- **Task goal**
All records below are to be repeated precisely, with nothing added.

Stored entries
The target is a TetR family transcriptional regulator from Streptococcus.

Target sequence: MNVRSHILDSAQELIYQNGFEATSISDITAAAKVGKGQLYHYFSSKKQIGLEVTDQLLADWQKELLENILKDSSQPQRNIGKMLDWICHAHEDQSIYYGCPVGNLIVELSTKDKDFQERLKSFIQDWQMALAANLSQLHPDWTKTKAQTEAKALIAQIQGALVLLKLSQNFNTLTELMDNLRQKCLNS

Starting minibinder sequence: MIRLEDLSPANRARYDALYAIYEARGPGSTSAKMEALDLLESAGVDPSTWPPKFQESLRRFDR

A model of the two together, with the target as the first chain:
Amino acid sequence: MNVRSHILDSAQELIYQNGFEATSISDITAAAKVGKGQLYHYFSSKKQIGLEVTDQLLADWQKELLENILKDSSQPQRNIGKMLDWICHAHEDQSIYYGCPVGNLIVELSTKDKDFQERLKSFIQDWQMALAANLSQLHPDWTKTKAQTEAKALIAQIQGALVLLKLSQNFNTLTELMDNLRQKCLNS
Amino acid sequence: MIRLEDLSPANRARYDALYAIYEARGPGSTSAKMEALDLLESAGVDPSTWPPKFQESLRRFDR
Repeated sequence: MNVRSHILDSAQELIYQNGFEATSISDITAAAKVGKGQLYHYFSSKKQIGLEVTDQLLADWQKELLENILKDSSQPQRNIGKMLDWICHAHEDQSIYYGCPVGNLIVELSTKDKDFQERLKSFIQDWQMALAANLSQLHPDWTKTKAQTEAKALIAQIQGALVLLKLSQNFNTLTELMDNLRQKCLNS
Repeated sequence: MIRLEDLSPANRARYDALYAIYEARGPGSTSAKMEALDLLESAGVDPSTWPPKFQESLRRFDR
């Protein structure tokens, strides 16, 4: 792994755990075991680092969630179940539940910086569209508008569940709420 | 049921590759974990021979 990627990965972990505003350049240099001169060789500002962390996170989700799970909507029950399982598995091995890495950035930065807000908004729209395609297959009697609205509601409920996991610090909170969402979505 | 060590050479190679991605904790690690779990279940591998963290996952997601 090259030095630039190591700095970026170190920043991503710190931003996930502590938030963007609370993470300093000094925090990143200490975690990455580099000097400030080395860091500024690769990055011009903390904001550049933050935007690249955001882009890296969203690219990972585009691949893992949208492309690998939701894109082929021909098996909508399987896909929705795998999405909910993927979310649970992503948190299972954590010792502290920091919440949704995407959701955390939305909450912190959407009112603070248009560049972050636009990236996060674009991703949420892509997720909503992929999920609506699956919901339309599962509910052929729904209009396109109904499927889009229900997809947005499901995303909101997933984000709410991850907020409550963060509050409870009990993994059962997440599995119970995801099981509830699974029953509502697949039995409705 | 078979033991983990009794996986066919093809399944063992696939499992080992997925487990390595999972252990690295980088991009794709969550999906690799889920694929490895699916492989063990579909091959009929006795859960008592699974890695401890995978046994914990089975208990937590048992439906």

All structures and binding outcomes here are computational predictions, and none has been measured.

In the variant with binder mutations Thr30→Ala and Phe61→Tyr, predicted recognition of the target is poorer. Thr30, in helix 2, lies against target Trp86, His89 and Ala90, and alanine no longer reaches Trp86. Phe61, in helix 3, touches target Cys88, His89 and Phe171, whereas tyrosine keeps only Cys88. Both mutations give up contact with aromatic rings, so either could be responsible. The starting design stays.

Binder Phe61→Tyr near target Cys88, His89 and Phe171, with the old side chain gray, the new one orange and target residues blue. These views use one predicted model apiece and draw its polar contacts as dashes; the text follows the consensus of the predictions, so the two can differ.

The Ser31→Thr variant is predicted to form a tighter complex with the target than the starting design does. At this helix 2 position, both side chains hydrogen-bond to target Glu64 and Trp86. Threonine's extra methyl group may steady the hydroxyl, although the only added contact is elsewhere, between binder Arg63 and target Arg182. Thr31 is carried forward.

- **Reply**
The target is a TetR family transcriptional regulator from Streptococcus.

Target sequence: MNVRSHILDSAQELIYQNGFEATSISDITAAAKVGKGQLYHYFSSKKQIGLEVTDQLLADWQKELLENILKDSSQPQRNIGKMLDWICHAHEDQSIYYGCPVGNLIVELSTKDKDFQERLKSFIQDWQMALAANLSQLHPDWTKTKAQTEAKALIAQIQGALVLLKLSQNFNTLTELMDNLRQKCLNS

Starting minibinder sequence: MIRLEDLSPANRARYDALYAIYEARGPGSTSAKMEALDLLESAGVDPSTWPPKFQESLRRFDR

A model of the two together, with the target as the first chain:
Amino acid sequence: MNVRSHILDSAQELIYQNGFEATSISDITAAAKVGKGQLYHYFSSKKQIGLEVTDQLLADWQKELLENILKDSSQPQRNIGKMLDWICHAHEDQSIYYGCPVGNLIVELSTKDKDFQERLKSFIQDWQMALAANLSQLHPDWTKTKAQTEAKALIAQIQGALVLLKLSQNFNTLTELMDNLRQKCLNS
Amino acid sequence: MIRLEDLSPANRARYDALYAIYEARGPGSTSAKMEALDLLESAGVDPSTWPPKFQESLRRFDR
Repeated sequence: MNVRSHILDSAQELIYQNGFEATSISDITAAAKVGKGQLYHYFSSKKQIGLEVTDQLLADWQKELLENILKDSSQPQRNIGKMLDWICHAHEDQSIYYGCPVGNLIVELSTKDKDFQERLKSFIQDWQMALAANLSQLHPDWTKTKAQTEAKALIAQIQGALVLLKLSQNFNTLTELMDNLRQKCLNS
Repeated sequence: MIRLEDLSPANRARYDALYAIYEARGPGSTSAKMEALDLLESAGVDPSTWPPKFQESLRRFDR
């Protein structure tokens, strides 16, 4: 792994755990075991680092969630179940539940910086569209508008569940709420 | 049921590759974990021979 990627990965972990505003350049240099001169060789500002962390996170989700799970909507029950399982598995091995890495950035930065807000908004729209395609297959009697609205509601409920996991610090909170969402979505 | 060590050479190679991605904790690690779990279940591998963290996952997601 090259030095630039190591700095970026170190920043991503710190931003996930502590938030963007609370993470300093000094925090990143200490975690990455580099000097400030080395860091500024690769990055011009903390904001550049933050935007690249955001882009890296969203690219990972585009691949893992949208492309690998939701894109082929021909098996909508399987896909929705795998999405909910993927979310649970992503948190299972954590010792502290920091919440949704995407959701955390939305909450912190959407009112603070248009560049972050636009990236996060674009991703949420892509997720909503992929999920609506699956919901339309599962509910052929729904209009396109109904499927889009229900997809947005499901995303909101997933984000709410991850907020409550963060509050409870009990993994059962997440599995119970995801099981509830699974029953509502697949039995409705 | 078979033991983990009794996986066919093809399944063992696939499992080992997925487990390595999972252990690295980088991009794709969550999906690799889920694929490895699916492989063990579909091959009929006795859960008592699974890695401890995978046994914990089975208990937590048992439906």

All structures and binding outcomes here are computational predictions, and none has been measured.

In the variant with binder mutations Thr30→Ala and Phe61→Tyr, predicted recognition of the target is poorer. Thr30, in helix 2, lies against target Trp86, His89 and Ala90, and alanine no longer reaches Trp86. Phe61, in helix 3, touches target Cys88, His89 and Phe171, whereas tyrosine keeps only Cys88. Both mutations give up contact with aromatic rings, so either could be responsible. The starting design stays.

Binder Phe61→Tyr near target Cys88, His89 and Phe171, with the old side chain gray, the new one orange and target residues blue. These views use one predicted model apiece and draw its polar contacts as dashes; the text follows the consensus of the predictions, so the two can differ.

The Ser31→Thr variant is predicted to form a tighter complex with the target than the starting design does. At this helix 2 position, both side chains hydrogen-bond to target Glu64 and Trp86. Threonine's extra methyl group may steady the hydroxyl, although the only added contact is elsewhere, between binder Arg63 and target Arg182. Thr31 is carried forward.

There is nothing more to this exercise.